进行了一项多中心回顾性分析,纳入2018年1月1日至2022年12月31日接受F/B-EVAR治疗的患者。根据术后抗血小板治疗评估比较结果。队列分为SAPT组(阿司匹林[ASA]或氯吡格雷)和DAPT组(ASA和氯吡格雷)。SAPT或DAPT的持续时间为1至6个月。主要结局为30天死亡、心血管缺血和重大出血事件。次要结局为随访期间的生存率和靶血管(TV)通畅情况。

结果

共纳入1430例患者:955例接受SAPT,475例接受DAPT。30天死亡率相似(SAPT组为2.1%,DAPT组为1.5%;p = 0.42)。DAPT组的心血管缺血事件较低(SAPT组为11.9%,DAPT组为8.2%;p = 0.040),DAPT是急性肠系膜缺血(p = 0.009)和下肢缺血(p =  0.020)的独立保护因素。30天重大出血事件无差异(SAPT组为7.5%,DAPT组为6.3%;p = 0.40)。平均随访时间为21.8±2.9个月。Cox回归显示无生存混杂因素,两组发生率相似(对数秩检验p = 0.71)。DAPT患者在36个月时TV通畅率更高(SAPT组为93.4%,标准误[SE]为0.7%,DAPT组为97.0%,SE为0.6%;对数秩检验p = 0.007)。
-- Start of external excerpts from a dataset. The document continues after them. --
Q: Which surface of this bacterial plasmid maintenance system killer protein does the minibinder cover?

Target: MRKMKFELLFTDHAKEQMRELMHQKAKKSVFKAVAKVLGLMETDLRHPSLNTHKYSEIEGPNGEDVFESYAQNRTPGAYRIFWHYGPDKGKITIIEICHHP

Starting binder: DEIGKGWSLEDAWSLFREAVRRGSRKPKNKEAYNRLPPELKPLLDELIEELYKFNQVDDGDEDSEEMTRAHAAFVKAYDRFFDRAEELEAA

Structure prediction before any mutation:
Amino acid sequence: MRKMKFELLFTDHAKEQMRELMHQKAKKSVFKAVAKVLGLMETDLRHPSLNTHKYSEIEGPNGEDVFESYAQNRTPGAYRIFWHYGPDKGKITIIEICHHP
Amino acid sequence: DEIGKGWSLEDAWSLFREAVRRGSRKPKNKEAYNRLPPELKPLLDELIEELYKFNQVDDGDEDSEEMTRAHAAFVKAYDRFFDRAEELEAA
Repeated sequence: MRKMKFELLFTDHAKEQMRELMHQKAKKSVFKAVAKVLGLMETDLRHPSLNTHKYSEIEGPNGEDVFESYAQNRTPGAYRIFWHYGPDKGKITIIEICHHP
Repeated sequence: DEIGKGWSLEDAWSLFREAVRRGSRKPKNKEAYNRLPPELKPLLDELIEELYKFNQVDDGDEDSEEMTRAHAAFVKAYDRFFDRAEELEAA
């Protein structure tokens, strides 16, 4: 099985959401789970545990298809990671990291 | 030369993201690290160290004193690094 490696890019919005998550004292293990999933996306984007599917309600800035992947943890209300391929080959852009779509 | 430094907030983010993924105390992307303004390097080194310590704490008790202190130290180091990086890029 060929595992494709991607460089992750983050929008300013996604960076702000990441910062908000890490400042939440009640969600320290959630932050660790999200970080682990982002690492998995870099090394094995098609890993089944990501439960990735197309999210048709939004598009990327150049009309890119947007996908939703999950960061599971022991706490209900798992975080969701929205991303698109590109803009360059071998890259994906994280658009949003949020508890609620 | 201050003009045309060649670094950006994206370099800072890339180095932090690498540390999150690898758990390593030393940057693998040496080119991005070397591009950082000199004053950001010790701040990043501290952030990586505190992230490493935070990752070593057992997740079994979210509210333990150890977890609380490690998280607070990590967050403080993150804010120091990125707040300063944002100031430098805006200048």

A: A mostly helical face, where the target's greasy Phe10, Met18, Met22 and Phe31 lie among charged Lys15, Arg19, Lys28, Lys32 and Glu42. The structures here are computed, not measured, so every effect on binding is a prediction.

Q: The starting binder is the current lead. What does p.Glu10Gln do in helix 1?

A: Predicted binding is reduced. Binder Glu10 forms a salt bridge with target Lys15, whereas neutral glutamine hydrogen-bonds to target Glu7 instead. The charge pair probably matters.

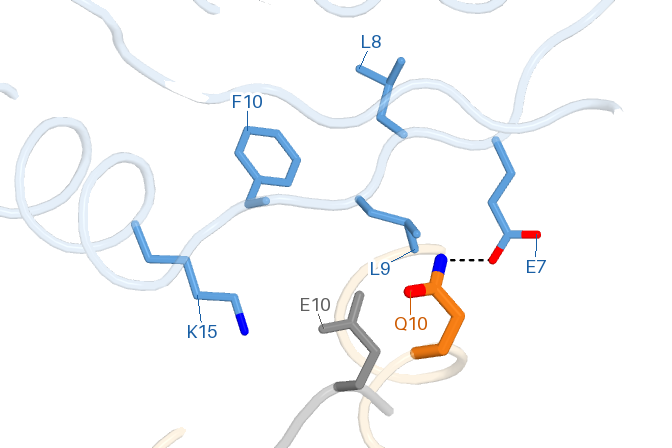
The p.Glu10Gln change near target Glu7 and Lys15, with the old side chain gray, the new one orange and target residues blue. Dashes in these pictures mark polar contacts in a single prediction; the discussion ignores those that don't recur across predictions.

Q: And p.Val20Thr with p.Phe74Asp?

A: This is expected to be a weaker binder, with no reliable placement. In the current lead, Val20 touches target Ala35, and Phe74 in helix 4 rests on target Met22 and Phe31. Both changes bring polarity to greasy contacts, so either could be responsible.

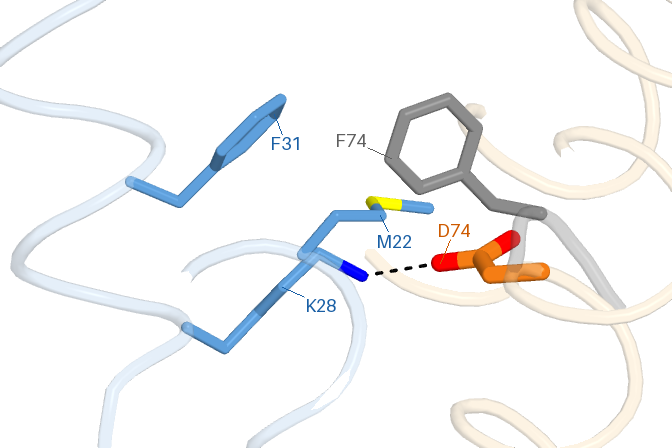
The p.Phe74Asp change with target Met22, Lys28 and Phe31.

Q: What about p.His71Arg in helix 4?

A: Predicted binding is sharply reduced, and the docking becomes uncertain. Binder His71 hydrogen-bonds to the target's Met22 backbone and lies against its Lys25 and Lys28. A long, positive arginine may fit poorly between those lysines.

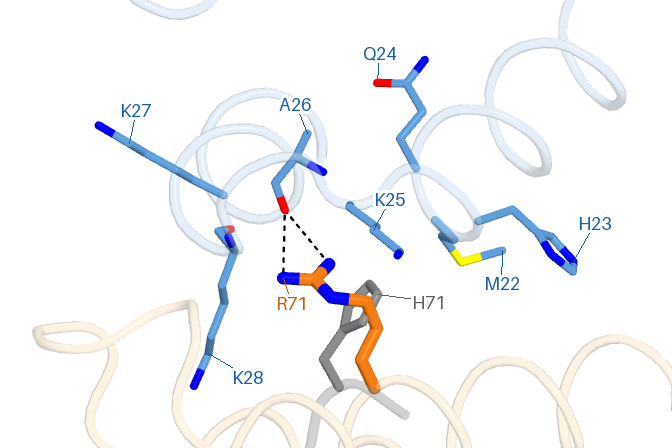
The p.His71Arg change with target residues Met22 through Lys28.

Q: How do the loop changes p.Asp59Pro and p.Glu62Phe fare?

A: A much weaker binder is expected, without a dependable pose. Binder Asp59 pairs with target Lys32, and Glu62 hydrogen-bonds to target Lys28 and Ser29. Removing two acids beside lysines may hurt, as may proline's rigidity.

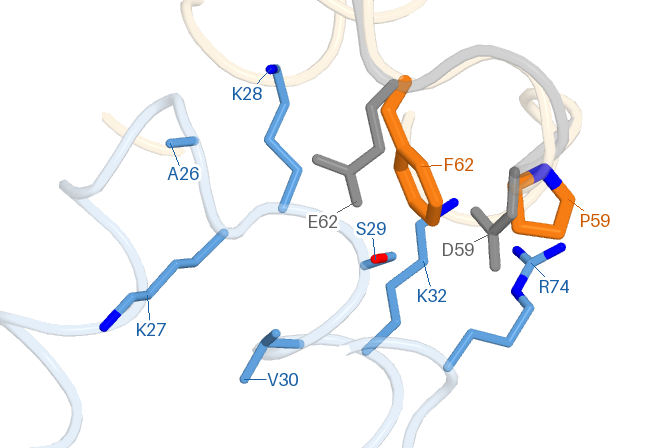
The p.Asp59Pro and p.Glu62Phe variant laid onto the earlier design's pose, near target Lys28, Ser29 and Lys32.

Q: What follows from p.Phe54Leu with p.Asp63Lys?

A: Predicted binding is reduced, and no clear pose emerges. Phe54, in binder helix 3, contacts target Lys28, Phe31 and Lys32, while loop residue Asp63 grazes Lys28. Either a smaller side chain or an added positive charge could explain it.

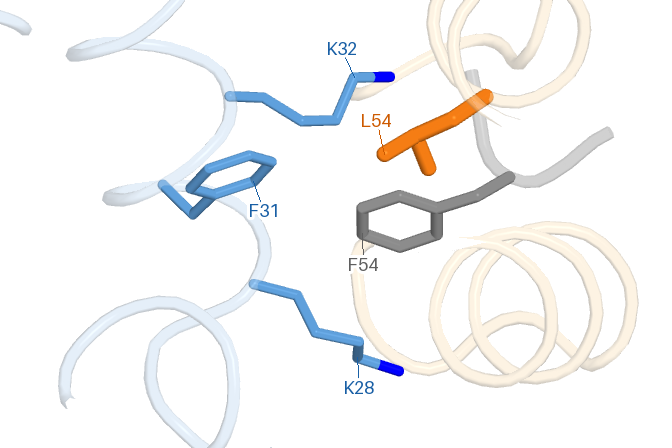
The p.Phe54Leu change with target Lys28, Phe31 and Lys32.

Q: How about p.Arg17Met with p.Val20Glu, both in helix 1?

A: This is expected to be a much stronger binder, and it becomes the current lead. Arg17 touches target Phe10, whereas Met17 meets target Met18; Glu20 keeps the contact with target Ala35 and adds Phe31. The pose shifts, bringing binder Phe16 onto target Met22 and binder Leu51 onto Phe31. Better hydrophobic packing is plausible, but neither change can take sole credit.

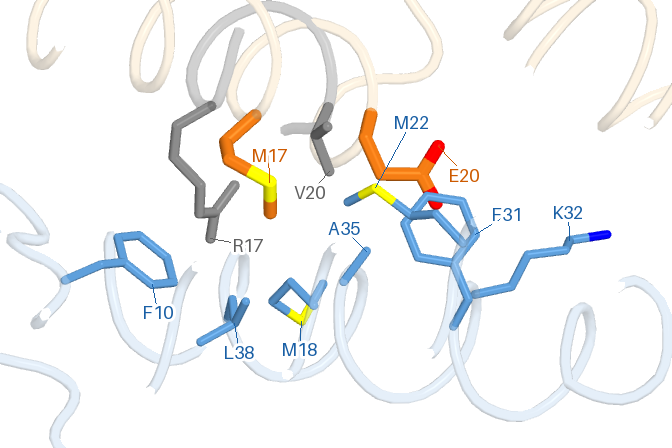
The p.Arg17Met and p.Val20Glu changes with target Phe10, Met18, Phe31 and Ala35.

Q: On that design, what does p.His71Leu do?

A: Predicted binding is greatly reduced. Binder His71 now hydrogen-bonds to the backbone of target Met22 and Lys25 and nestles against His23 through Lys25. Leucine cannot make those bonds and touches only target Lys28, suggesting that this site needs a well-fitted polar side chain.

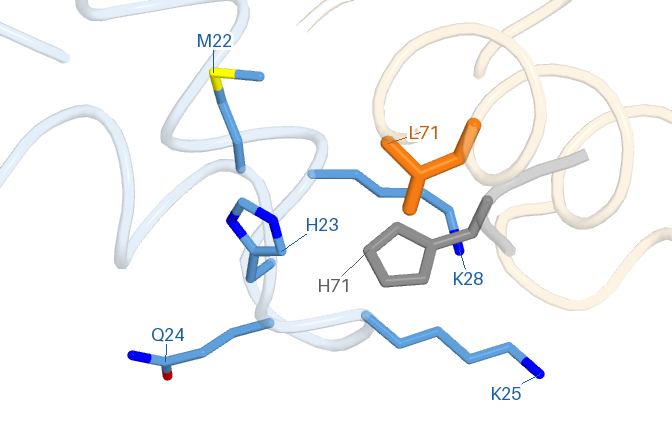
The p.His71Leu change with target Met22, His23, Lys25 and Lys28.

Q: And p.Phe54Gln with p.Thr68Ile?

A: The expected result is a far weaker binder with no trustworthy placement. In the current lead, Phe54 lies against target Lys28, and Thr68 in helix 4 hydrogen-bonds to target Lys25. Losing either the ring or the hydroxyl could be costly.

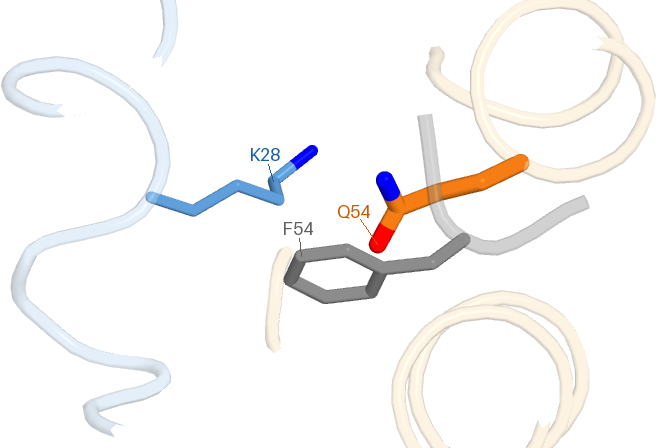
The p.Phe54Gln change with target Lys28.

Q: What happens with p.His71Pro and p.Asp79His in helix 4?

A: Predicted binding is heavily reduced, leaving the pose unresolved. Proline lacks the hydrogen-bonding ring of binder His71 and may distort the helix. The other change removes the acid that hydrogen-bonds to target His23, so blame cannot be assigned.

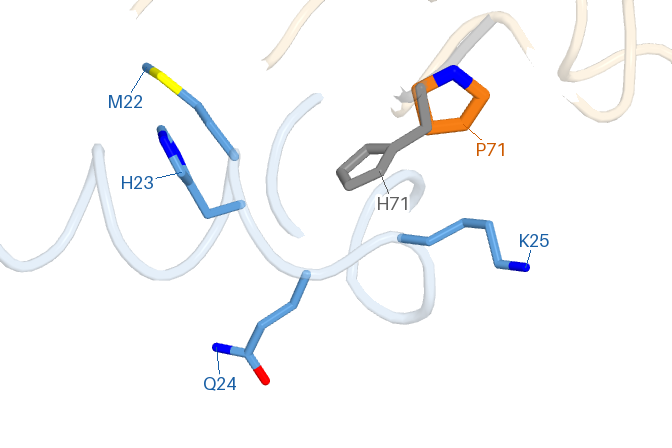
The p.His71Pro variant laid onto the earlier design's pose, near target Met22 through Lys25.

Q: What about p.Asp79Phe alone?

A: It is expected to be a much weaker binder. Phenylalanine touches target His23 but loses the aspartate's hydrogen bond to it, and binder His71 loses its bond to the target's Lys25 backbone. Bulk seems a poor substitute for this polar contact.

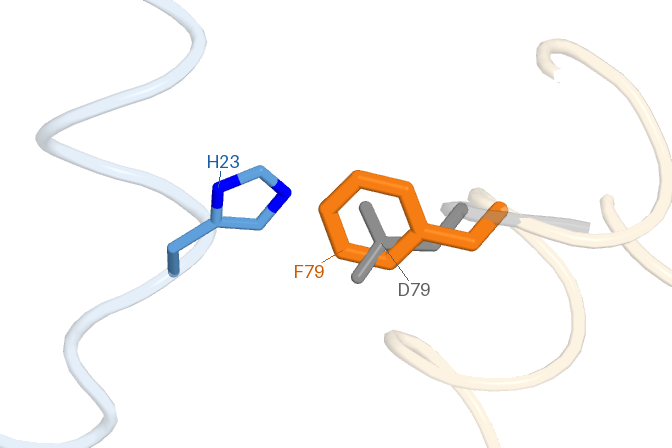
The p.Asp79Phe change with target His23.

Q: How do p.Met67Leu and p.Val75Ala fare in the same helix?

Cox回归显示B-EVAR是TV通畅情况较差的预测因素(风险比2.03,95%置信区间1.36 - 3.03;p < 0.001)。DAPT与B-EVAR患者中更高的通畅率相关(SAPT组为87.2%,SE为2.1%,DAPT组为94.9%,SE为1.9%;p < 0.001)。

结论

F/B-EVAR术后DAPT与心血管缺血事件风险较低和TV通畅率较高相关,尤其是在B-EVAR病例中。30天时重大出血事件无差异。